◆ Data for analysis

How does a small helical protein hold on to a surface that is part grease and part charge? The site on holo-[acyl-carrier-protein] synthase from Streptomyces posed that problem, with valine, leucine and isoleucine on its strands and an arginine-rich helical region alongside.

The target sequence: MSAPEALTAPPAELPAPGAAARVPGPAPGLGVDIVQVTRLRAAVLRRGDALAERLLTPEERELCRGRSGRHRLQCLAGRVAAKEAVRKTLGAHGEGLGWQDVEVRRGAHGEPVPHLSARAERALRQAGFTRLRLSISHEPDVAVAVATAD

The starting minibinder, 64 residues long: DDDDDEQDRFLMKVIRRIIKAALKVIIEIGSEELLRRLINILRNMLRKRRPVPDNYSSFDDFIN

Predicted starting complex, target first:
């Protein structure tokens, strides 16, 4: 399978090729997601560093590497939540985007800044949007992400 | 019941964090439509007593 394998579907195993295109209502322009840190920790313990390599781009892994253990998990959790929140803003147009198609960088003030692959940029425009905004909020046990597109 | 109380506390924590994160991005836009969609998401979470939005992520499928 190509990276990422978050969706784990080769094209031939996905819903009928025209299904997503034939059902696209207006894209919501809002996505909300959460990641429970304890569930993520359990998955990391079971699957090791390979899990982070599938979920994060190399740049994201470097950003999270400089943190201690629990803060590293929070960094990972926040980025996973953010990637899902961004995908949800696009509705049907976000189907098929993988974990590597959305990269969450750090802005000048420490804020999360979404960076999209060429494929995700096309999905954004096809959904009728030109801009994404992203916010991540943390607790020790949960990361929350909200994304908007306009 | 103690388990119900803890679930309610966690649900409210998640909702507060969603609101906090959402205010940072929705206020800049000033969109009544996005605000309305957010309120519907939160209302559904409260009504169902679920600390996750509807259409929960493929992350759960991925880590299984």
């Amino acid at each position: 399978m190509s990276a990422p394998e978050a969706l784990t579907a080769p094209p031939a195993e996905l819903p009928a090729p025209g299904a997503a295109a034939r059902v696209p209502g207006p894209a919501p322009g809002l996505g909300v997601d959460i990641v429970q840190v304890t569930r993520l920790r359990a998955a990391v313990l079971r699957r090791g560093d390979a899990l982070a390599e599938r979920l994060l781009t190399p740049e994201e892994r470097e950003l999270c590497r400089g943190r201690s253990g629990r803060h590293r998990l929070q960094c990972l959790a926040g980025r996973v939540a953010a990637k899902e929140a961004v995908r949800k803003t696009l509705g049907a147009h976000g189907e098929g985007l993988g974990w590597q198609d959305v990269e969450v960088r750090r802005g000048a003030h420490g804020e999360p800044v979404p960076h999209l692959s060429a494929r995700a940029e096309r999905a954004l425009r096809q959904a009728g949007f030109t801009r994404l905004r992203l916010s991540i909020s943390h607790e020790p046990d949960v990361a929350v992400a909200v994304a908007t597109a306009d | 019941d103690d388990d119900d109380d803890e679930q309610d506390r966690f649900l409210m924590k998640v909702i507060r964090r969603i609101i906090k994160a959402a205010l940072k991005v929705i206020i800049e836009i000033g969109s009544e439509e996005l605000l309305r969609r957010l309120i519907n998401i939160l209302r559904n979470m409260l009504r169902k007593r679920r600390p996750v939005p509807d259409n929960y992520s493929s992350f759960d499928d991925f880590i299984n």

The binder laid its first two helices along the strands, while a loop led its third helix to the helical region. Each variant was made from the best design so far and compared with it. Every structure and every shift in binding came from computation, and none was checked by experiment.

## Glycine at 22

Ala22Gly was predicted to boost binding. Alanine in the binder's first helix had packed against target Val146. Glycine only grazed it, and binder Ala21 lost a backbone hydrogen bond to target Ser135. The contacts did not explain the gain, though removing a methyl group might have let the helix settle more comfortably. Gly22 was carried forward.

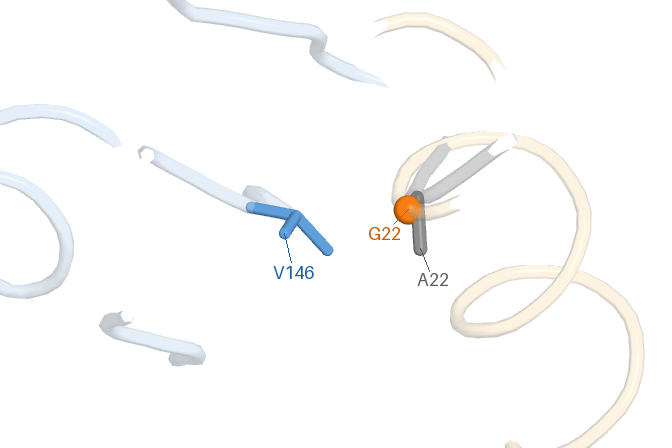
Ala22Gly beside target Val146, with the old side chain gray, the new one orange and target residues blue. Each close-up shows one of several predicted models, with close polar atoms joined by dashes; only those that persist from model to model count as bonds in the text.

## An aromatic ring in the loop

◆ How to complete this task
Start with the first line. Please copy exactly each line of the listing through the one with "Predicted starting complex, target", including it.

◆ Expected answer
How does a small helical protein hold on to a surface that is part grease and part charge? The site on holo-[acyl-carrier-protein] synthase from Streptomyces posed that problem, with valine, leucine and isoleucine on its strands and an arginine-rich helical region alongside.

The target sequence: MSAPEALTAPPAELPAPGAAARVPGPAPGLGVDIVQVTRLRAAVLRRGDALAERLLTPEERELCRGRSGRHRLQCLAGRVAAKEAVRKTLGAHGEGLGWQDVEVRRGAHGEPVPHLSARAERALRQAGFTRLRLSISHEPDVAVAVATAD

The starting minibinder, 64 residues long: DDDDDEQDRFLMKVIRRIIKAALKVIIEIGSEELLRRLINILRNMLRKRRPVPDNYSSFDDFIN

Predicted starting complex, target first:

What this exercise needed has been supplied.